Records to process:
++++++++++++++++++++

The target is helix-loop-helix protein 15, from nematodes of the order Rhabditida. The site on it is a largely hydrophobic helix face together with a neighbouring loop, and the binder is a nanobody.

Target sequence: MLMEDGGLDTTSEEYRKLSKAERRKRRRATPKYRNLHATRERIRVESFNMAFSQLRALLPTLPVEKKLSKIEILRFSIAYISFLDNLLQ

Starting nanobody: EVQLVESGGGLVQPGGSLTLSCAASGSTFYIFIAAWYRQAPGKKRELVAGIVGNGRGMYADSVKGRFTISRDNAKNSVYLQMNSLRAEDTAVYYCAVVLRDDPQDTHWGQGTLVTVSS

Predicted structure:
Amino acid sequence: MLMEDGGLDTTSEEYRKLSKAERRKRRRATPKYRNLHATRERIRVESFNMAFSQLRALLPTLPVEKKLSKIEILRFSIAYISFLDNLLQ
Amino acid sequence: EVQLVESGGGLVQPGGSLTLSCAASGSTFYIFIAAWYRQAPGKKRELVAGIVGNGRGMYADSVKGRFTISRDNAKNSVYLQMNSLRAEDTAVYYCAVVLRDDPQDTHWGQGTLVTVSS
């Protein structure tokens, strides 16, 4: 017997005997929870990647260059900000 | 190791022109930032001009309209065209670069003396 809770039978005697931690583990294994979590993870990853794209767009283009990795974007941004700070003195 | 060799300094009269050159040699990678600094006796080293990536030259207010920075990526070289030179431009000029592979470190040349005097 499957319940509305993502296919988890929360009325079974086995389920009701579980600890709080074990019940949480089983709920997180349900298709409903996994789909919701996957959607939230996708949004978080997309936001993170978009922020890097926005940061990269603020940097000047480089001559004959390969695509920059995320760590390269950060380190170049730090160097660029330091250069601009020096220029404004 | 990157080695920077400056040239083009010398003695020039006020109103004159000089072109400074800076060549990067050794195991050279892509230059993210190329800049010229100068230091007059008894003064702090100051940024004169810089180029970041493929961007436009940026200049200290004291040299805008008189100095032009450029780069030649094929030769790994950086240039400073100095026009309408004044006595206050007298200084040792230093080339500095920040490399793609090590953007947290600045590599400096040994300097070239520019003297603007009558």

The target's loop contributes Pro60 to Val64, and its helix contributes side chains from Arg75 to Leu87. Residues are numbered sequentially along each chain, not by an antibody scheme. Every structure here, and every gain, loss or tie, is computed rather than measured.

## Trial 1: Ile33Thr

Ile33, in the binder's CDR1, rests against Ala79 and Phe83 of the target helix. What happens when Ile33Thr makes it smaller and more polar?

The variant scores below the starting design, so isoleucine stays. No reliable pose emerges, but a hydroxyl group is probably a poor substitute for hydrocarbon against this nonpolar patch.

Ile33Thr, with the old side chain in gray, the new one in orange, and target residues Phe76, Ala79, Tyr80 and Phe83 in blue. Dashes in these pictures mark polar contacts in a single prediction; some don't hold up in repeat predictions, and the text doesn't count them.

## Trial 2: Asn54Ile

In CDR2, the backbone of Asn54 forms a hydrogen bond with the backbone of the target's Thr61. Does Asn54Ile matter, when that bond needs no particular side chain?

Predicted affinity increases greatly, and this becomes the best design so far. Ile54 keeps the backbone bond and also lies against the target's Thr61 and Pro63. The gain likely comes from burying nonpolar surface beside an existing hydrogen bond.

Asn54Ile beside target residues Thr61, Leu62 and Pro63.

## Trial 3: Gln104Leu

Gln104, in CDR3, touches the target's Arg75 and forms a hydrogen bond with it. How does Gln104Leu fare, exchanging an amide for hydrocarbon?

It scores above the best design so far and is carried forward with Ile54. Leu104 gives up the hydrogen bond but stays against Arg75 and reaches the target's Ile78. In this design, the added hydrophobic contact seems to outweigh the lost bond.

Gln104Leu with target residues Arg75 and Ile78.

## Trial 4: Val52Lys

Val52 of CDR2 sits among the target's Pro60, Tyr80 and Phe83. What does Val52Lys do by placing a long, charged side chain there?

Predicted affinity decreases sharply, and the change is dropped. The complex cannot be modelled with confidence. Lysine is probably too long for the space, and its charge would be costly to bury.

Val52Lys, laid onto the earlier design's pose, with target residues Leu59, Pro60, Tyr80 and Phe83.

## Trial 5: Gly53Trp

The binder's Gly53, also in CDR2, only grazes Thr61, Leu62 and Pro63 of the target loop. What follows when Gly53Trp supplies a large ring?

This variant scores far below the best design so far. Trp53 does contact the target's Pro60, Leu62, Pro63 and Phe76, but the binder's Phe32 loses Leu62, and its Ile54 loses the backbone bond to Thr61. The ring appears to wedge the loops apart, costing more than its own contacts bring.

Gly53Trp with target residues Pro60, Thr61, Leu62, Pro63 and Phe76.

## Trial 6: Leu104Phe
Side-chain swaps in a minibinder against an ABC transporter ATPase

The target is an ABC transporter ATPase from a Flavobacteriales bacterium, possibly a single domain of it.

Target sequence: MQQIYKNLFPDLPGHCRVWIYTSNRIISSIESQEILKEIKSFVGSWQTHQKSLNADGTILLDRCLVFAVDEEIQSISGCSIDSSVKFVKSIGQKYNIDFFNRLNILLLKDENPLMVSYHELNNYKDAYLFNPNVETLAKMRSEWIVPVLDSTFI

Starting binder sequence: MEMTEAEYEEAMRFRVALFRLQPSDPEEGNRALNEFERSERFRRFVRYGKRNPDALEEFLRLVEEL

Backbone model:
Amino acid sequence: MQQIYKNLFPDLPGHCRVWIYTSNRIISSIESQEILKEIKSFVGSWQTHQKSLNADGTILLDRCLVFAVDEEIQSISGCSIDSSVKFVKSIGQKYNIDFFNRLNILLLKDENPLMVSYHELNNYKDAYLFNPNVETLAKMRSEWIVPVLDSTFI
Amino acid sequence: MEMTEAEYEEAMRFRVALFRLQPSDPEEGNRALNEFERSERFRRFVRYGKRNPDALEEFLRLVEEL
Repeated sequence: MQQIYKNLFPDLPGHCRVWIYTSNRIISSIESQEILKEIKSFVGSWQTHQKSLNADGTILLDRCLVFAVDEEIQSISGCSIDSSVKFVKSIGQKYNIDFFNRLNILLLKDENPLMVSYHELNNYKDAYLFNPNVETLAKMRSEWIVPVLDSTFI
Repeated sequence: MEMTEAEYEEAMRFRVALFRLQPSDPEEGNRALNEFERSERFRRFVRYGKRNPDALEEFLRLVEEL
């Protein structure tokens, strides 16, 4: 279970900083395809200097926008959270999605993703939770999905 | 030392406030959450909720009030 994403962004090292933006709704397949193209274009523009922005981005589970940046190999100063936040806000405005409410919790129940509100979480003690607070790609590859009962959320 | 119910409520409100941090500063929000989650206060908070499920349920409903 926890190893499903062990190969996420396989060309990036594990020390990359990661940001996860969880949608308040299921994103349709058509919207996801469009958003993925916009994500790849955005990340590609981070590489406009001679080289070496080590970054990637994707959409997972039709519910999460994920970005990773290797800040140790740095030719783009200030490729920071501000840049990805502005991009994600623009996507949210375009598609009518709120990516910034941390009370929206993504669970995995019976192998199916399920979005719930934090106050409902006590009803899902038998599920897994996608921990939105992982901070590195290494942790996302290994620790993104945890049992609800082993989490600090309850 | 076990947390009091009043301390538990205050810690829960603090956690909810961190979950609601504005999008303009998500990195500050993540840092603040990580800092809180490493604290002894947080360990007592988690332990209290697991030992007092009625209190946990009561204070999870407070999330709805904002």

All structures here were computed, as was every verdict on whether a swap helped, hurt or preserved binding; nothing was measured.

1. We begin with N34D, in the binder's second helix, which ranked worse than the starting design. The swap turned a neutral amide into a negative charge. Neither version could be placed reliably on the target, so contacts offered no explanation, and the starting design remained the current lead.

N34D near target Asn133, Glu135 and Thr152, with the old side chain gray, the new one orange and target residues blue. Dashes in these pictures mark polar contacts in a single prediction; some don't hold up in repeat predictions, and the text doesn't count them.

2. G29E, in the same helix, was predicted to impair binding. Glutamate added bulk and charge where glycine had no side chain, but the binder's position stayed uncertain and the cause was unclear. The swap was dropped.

++++++++++++++++++++

Action item:
Every line above from the line with "This variant scores" to the line with "## Trial 6: Leu104Phe", both included, must be reproduced exactly, and no other line may appear.

Expected output:
This variant scores far below the best design so far. Trp53 does contact the target's Pro60, Leu62, Pro63 and Phe76, but the binder's Phe32 loses Leu62, and its Ile54 loses the backbone bond to Thr61. The ring appears to wedge the loops apart, costing more than its own contacts bring.

Gly53Trp with target residues Pro60, Thr61, Leu62, Pro63 and Phe76.

## Trial 6: Leu104Phe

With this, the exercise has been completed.